━━━ DATASET RECORDS

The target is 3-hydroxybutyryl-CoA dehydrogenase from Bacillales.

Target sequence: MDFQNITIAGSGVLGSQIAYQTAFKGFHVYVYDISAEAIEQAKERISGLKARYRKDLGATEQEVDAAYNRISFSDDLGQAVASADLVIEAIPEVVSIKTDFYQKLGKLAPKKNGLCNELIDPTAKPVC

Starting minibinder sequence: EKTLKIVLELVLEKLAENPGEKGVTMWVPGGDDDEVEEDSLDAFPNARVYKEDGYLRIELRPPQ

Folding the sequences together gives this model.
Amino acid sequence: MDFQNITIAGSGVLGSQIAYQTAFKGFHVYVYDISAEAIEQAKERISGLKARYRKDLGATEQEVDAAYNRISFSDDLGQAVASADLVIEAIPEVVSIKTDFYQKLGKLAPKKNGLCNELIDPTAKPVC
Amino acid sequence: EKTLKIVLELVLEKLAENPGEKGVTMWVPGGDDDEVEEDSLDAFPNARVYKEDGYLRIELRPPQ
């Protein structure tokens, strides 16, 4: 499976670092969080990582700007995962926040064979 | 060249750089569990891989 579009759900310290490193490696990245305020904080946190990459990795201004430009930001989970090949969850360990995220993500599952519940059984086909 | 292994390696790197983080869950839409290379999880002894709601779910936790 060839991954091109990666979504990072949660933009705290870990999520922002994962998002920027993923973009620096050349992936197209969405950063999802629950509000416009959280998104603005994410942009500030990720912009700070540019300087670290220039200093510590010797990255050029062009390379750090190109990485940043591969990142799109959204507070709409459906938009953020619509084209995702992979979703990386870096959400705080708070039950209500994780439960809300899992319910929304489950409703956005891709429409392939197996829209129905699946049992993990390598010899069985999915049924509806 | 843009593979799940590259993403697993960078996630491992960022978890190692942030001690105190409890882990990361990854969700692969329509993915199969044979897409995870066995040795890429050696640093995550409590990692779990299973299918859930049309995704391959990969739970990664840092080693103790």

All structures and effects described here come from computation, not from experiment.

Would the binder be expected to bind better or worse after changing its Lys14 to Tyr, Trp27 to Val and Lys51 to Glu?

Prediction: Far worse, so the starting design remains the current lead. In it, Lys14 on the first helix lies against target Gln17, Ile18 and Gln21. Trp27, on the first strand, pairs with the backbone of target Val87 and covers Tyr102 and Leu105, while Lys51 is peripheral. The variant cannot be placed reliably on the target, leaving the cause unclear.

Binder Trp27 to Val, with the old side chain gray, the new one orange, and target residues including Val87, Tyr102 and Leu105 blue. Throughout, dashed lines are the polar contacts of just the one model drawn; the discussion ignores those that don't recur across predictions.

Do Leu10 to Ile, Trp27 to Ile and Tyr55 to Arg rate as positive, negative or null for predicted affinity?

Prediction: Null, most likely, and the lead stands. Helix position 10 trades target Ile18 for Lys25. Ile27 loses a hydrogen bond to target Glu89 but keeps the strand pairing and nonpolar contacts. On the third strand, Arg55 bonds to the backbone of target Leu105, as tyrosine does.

━━━━━━

■ YOUR OBJECTIVE: A single number is expected: how many lines in the entries above hold the word "from".

■ REPLY: 2